Data records
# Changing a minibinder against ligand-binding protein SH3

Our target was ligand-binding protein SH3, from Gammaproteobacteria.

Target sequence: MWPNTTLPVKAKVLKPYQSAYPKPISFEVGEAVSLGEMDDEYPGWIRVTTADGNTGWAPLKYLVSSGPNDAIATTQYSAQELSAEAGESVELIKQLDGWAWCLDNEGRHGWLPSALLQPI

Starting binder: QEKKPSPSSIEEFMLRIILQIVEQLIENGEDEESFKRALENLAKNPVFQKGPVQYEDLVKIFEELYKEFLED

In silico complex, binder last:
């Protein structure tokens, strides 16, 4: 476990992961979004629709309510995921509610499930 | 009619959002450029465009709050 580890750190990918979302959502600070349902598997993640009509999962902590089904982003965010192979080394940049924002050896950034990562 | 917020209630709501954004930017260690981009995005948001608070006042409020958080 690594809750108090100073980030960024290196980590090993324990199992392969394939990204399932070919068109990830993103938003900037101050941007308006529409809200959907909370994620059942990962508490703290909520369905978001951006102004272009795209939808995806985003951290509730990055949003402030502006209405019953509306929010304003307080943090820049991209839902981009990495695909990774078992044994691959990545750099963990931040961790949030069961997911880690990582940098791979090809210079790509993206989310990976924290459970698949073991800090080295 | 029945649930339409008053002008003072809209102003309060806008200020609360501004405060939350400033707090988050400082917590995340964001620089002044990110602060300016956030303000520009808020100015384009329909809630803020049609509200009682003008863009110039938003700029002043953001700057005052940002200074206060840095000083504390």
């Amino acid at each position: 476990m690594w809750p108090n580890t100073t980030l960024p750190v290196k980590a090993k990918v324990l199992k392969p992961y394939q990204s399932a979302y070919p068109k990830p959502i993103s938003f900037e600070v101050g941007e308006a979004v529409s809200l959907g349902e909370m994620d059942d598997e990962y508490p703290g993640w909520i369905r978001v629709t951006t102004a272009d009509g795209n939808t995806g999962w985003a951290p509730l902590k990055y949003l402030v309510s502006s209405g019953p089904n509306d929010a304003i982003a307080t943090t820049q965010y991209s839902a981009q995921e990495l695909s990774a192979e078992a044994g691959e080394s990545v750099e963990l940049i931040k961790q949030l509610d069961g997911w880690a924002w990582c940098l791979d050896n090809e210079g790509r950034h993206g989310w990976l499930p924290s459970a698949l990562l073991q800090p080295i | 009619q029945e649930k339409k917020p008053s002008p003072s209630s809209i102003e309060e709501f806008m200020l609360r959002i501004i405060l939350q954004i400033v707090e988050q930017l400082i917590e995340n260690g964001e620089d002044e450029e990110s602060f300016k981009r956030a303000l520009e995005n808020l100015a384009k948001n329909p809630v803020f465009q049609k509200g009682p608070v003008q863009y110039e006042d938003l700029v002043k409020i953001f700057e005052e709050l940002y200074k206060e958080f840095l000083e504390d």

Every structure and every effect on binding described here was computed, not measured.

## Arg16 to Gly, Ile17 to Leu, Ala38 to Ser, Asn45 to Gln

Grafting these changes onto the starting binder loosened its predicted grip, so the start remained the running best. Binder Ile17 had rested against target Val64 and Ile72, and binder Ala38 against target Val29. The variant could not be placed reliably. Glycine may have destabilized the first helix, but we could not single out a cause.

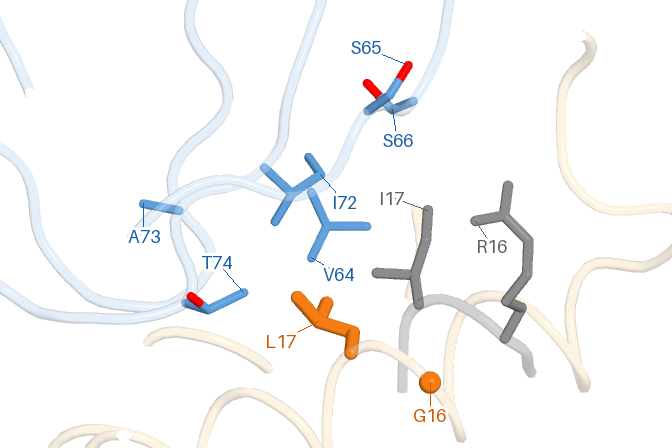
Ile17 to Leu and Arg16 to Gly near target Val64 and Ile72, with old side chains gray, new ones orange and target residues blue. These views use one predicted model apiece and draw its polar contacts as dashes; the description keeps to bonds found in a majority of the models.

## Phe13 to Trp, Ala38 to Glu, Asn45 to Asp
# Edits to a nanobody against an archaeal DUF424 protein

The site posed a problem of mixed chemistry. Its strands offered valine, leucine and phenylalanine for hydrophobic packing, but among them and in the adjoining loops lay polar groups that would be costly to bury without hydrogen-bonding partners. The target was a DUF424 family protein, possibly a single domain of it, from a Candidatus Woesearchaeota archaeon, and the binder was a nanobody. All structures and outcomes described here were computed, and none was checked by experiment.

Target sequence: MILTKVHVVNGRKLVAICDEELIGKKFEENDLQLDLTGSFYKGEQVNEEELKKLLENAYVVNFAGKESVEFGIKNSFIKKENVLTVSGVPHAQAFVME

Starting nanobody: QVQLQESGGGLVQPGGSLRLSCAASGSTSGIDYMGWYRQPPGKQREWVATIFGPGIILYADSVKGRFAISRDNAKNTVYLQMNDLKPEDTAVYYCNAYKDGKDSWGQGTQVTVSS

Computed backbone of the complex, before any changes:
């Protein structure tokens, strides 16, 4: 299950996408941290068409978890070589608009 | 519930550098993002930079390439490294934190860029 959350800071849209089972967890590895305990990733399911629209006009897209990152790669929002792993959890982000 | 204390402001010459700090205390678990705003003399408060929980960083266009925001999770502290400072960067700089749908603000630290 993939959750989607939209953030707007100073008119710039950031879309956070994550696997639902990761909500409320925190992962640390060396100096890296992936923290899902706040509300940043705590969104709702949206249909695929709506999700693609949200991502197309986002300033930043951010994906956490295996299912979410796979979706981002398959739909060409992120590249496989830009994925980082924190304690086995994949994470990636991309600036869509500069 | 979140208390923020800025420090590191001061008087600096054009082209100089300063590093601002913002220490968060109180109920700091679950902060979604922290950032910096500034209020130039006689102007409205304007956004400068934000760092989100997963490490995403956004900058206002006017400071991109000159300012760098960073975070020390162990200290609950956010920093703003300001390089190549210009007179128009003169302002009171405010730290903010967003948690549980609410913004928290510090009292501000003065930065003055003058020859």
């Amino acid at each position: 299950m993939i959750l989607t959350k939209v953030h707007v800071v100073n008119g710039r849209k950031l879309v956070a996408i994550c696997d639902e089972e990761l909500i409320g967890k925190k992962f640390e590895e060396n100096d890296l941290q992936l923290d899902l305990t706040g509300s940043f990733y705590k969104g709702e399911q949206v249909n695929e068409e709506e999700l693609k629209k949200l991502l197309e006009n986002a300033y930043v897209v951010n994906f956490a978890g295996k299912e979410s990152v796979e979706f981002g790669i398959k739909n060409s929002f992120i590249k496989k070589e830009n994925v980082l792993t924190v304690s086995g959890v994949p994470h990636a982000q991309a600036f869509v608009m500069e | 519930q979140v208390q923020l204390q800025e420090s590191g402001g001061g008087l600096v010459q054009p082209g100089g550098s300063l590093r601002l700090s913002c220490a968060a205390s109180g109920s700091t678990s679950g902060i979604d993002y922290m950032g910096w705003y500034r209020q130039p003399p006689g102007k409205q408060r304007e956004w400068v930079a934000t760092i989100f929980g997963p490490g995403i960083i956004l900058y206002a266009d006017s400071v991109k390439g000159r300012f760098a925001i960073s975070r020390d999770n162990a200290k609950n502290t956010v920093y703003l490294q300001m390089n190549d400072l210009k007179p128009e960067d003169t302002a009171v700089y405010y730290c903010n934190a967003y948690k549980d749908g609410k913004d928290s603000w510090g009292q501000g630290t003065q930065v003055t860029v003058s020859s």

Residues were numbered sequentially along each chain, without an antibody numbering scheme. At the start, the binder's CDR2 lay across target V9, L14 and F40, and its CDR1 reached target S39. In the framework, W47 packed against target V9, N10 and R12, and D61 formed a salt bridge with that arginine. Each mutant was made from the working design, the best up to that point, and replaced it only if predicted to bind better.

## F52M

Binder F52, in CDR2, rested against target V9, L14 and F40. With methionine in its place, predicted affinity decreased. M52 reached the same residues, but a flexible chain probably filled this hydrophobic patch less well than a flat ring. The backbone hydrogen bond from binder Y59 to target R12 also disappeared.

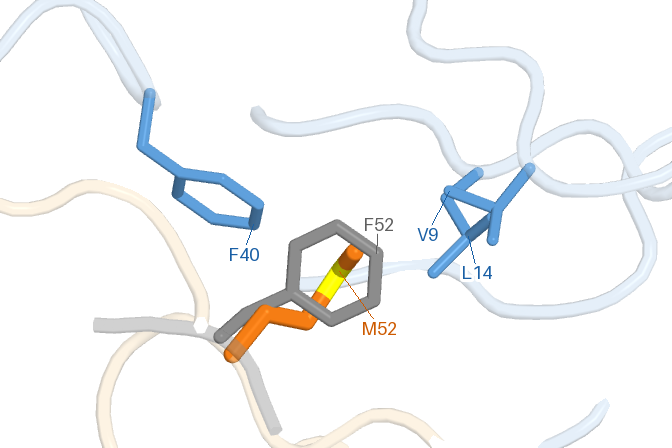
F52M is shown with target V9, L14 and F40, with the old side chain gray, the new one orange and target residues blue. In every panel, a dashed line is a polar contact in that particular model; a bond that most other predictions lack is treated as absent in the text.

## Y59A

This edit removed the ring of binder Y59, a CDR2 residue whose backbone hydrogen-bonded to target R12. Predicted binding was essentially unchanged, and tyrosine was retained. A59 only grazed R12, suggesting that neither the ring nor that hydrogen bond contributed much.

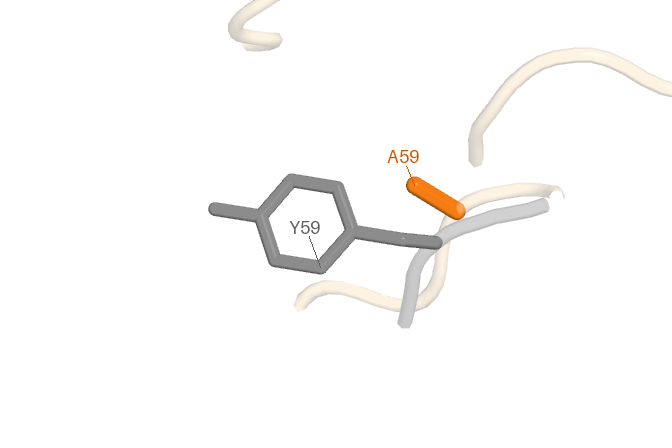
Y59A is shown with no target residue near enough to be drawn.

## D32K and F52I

■ **EXERCISE OBJECTIVE**:
Return exactly what appears above, from the first line of the entries to the line with "In silico complex, binder", inclusive.

■ **TASK RESULT**:
# Changing a minibinder against ligand-binding protein SH3

Our target was ligand-binding protein SH3, from Gammaproteobacteria.

Target sequence: MWPNTTLPVKAKVLKPYQSAYPKPISFEVGEAVSLGEMDDEYPGWIRVTTADGNTGWAPLKYLVSSGPNDAIATTQYSAQELSAEAGESVELIKQLDGWAWCLDNEGRHGWLPSALLQPI

Starting binder: QEKKPSPSSIEEFMLRIILQIVEQLIENGEDEESFKRALENLAKNPVFQKGPVQYEDLVKIFEELYKEFLED

In silico complex, binder last:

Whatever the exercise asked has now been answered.